> [Given data]
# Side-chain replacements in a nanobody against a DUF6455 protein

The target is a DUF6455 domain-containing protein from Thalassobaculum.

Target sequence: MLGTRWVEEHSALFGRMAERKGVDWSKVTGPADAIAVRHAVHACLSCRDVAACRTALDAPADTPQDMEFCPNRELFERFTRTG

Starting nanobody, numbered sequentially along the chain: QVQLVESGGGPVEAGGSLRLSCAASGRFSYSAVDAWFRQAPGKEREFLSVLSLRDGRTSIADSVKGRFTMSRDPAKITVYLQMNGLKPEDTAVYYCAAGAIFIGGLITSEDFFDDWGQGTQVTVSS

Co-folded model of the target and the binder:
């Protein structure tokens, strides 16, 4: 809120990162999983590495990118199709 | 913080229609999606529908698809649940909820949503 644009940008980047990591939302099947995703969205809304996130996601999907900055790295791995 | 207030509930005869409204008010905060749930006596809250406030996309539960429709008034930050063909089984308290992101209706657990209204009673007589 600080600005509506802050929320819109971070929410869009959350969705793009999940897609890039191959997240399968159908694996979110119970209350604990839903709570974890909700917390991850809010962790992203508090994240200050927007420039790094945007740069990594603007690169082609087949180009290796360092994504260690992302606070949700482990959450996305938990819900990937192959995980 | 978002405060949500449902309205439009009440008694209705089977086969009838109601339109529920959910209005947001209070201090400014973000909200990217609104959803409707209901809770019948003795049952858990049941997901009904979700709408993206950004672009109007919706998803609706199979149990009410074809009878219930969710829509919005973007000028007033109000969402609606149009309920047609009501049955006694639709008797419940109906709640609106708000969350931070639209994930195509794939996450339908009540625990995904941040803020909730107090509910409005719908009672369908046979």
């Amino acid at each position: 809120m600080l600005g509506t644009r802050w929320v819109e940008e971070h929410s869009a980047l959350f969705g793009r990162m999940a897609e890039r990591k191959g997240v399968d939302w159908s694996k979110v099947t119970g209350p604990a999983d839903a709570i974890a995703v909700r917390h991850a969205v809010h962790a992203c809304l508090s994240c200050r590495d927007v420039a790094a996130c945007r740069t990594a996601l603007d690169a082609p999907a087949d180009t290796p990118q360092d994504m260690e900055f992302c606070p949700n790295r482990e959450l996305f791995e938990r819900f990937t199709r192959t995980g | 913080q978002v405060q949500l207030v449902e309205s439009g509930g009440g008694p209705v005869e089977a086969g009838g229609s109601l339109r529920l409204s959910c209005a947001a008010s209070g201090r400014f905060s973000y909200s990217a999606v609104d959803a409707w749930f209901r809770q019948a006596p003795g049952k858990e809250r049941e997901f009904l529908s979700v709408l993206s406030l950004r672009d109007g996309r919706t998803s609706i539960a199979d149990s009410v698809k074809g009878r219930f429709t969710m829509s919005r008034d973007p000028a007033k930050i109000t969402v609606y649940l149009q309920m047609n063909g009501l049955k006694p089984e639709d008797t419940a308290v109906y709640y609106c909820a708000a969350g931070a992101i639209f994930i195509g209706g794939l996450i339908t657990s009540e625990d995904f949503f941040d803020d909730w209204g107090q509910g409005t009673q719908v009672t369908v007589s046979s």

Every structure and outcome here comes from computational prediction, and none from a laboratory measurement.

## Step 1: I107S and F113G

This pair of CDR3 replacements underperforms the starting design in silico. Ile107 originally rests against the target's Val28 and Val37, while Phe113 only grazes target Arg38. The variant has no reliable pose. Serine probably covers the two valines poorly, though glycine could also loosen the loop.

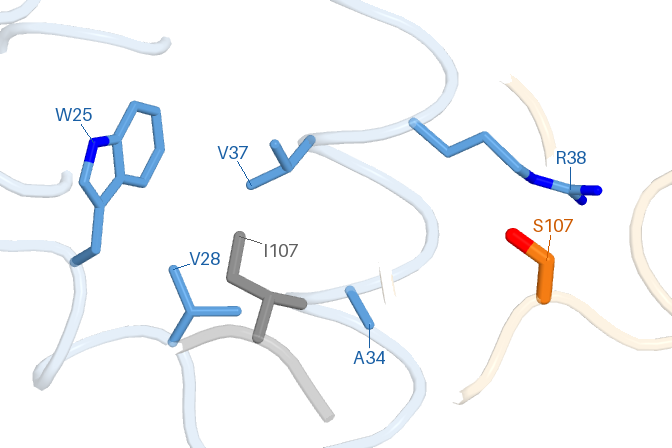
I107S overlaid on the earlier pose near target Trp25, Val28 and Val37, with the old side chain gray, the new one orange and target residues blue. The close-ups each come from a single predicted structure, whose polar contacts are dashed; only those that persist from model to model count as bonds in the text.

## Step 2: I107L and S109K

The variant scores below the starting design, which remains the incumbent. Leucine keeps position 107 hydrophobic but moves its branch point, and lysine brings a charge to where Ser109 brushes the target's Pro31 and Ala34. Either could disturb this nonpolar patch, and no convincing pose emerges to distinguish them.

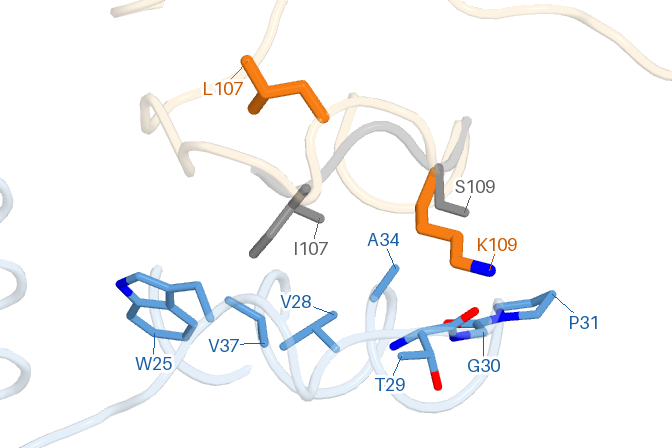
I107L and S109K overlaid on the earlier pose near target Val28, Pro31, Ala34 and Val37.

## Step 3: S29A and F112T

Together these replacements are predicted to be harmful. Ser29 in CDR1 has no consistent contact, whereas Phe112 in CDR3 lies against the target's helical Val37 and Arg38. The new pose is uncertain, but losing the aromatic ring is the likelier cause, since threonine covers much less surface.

> [Problem details] Of the lines above, retype only those from the line containing "Starting nanobody, numbered" through the line containing "Co-folded model of", including both, exactly.

> [Exercise output]
Starting nanobody, numbered sequentially along the chain: QVQLVESGGGPVEAGGSLRLSCAASGRFSYSAVDAWFRQAPGKEREFLSVLSLRDGRTSIADSVKGRFTMSRDPAKITVYLQMNGLKPEDTAVYYCAAGAIFIGGLITSEDFFDDWGQGTQVTVSS

Co-folded model of the target and the binder:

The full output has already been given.